━━━ Extracted entries

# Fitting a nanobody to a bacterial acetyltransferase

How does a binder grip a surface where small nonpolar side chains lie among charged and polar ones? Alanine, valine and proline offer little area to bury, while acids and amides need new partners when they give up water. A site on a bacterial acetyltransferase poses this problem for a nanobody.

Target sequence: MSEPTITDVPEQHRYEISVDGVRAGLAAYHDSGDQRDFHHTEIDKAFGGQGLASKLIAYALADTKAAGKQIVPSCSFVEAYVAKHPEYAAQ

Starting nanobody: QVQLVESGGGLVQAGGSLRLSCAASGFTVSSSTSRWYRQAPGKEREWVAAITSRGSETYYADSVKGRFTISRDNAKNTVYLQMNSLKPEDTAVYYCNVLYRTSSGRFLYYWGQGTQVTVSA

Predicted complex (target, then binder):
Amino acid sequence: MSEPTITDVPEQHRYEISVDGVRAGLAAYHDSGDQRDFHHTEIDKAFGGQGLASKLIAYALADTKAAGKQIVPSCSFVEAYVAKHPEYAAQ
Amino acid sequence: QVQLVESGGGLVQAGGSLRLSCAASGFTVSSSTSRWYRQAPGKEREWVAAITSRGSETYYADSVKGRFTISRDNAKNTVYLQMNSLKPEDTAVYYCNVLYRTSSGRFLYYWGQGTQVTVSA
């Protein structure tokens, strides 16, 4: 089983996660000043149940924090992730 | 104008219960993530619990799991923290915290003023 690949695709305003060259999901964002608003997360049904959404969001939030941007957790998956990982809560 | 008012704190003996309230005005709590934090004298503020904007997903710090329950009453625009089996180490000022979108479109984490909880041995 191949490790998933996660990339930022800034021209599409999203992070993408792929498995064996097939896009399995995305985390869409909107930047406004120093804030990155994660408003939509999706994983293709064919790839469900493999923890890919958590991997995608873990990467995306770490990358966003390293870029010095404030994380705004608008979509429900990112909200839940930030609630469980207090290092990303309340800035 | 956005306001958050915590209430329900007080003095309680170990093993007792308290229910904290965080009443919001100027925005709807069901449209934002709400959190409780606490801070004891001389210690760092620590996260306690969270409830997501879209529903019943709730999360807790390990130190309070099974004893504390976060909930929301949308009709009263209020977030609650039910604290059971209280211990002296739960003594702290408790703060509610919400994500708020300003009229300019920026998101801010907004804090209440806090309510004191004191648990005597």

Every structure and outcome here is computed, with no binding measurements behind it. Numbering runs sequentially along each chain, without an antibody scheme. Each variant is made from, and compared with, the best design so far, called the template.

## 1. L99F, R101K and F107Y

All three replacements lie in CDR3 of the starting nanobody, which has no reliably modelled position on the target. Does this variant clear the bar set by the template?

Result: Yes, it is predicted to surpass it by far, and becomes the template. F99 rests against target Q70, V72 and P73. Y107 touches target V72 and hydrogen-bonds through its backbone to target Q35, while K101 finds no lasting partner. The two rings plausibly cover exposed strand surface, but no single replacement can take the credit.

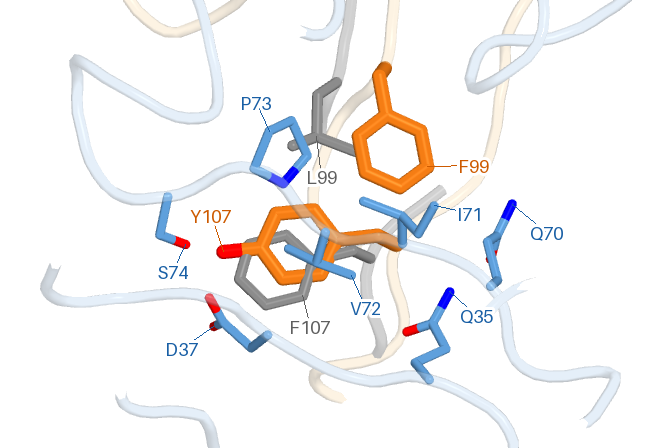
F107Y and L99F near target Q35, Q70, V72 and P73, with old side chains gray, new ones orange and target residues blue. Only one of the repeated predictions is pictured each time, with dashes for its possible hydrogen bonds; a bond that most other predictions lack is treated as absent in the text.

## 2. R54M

━━━━━━
━━━ Extracted entries

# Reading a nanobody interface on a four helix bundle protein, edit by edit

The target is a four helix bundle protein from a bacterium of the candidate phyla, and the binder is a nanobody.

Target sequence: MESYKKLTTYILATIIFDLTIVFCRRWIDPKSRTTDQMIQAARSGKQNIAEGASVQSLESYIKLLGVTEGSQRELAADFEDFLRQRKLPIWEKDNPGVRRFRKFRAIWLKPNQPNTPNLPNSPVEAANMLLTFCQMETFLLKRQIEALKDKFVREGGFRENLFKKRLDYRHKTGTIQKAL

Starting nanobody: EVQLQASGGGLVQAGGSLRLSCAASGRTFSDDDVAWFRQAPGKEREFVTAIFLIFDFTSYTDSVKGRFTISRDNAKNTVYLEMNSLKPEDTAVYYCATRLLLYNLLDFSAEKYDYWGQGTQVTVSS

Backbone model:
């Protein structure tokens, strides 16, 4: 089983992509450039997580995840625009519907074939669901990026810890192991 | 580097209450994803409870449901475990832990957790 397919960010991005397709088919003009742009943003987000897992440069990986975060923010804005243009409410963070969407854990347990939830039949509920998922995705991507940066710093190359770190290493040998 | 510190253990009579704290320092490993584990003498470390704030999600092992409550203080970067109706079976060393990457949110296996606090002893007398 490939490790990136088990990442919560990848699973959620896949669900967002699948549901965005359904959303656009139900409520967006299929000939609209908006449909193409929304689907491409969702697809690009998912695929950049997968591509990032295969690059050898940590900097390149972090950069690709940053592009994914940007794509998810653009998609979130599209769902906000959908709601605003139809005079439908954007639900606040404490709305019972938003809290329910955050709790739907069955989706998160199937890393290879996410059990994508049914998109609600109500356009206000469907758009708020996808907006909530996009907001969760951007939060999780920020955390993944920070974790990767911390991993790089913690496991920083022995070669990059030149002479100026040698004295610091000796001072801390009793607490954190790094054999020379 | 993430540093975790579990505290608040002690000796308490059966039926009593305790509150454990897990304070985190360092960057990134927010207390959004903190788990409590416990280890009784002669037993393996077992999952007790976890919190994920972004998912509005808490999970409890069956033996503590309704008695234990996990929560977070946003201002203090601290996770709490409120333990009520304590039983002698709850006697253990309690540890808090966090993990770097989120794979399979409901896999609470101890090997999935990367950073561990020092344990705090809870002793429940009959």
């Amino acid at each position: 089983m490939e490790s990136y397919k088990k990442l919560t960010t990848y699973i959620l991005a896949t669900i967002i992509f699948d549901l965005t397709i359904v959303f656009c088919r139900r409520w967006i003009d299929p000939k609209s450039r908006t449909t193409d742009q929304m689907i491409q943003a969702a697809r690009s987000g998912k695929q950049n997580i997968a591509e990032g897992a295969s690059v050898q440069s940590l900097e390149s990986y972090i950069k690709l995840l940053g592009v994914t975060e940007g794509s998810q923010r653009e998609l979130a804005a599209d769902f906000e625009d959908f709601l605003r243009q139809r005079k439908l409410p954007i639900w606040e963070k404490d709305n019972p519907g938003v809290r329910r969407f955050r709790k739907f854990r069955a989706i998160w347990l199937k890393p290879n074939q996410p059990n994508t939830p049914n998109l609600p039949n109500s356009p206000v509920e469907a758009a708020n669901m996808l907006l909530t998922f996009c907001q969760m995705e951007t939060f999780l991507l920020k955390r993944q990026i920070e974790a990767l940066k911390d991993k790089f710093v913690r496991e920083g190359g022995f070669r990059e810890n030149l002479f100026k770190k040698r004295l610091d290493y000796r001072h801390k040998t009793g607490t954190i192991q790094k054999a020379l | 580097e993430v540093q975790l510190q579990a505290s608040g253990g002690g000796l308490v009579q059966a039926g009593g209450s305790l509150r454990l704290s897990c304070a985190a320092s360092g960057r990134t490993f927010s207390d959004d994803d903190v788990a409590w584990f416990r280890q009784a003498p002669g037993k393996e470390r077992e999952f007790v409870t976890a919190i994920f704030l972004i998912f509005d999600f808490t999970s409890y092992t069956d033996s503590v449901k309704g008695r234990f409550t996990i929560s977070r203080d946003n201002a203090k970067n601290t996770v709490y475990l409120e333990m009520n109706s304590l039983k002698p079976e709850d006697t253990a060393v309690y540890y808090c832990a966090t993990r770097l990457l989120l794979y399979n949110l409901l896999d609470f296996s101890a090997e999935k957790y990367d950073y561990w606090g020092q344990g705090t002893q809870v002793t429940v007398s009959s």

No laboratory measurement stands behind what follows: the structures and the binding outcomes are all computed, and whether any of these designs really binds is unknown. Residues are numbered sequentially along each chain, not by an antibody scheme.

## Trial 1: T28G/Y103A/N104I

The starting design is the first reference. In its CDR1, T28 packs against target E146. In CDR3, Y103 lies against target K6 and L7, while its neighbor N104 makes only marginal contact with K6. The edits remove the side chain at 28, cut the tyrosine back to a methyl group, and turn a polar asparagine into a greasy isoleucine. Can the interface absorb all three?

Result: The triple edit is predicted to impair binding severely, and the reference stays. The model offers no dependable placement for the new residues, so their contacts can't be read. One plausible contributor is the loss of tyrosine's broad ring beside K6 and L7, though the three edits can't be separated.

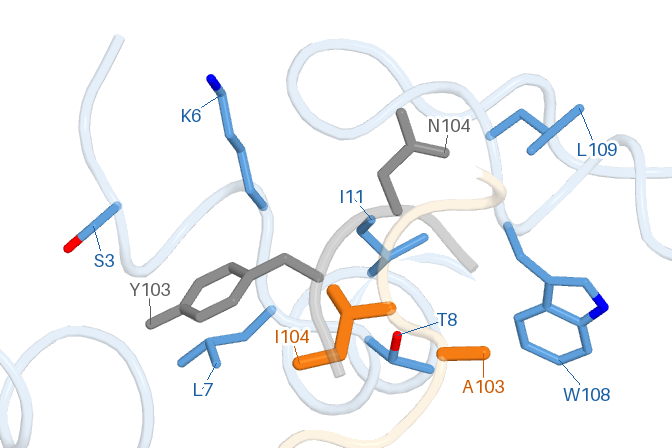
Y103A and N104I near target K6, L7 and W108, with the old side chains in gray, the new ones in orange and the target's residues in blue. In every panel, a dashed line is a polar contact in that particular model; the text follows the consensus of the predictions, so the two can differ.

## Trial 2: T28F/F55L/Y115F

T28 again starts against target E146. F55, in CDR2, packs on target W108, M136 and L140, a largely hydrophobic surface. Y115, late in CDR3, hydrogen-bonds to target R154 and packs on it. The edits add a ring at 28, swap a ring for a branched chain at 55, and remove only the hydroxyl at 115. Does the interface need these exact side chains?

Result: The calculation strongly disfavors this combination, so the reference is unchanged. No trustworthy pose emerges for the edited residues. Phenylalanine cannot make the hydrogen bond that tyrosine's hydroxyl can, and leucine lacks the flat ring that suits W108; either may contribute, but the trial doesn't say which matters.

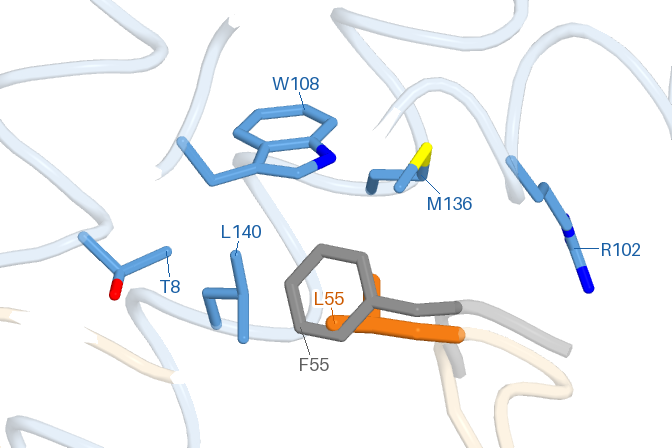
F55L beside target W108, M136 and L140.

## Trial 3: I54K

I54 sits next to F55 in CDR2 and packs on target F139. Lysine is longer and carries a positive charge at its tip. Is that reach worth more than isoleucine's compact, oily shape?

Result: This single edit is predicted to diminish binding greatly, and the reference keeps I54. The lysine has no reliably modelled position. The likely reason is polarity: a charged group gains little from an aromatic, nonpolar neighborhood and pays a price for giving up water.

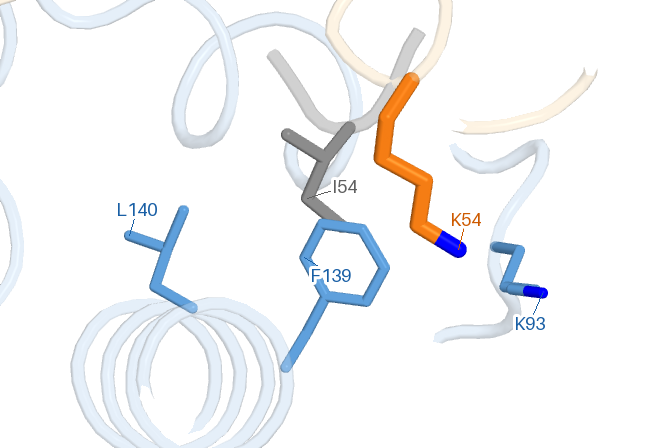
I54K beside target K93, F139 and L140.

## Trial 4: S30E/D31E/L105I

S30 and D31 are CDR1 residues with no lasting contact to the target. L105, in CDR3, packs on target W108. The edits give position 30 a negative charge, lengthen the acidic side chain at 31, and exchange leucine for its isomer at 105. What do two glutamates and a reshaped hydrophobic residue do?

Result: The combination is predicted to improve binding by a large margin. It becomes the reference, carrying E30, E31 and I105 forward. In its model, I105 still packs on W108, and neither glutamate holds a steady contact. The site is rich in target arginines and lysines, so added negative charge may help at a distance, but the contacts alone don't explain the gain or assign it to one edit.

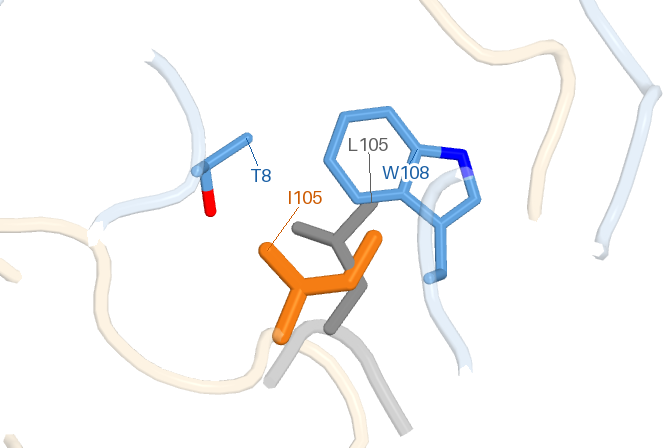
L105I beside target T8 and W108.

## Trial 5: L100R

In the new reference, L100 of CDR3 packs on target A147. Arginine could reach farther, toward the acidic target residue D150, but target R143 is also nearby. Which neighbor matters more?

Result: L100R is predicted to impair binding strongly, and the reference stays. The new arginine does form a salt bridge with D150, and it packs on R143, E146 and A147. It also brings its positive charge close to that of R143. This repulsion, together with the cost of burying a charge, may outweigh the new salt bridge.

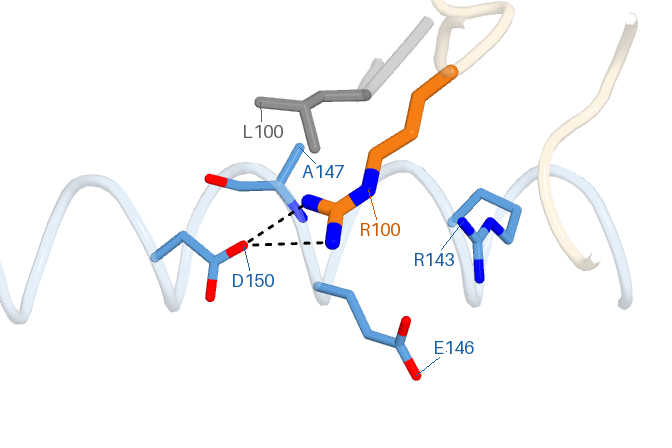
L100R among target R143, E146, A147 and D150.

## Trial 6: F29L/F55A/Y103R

━━━━━━

▶ [Task goal]: Scan the data above and copy every line with "helix" in it.

▶ [Response for this exercise]:
# Reading a nanobody interface on a four helix bundle protein, edit by edit
The target is a four helix bundle protein from a bacterium of the candidate phyla, and the binder is a nanobody.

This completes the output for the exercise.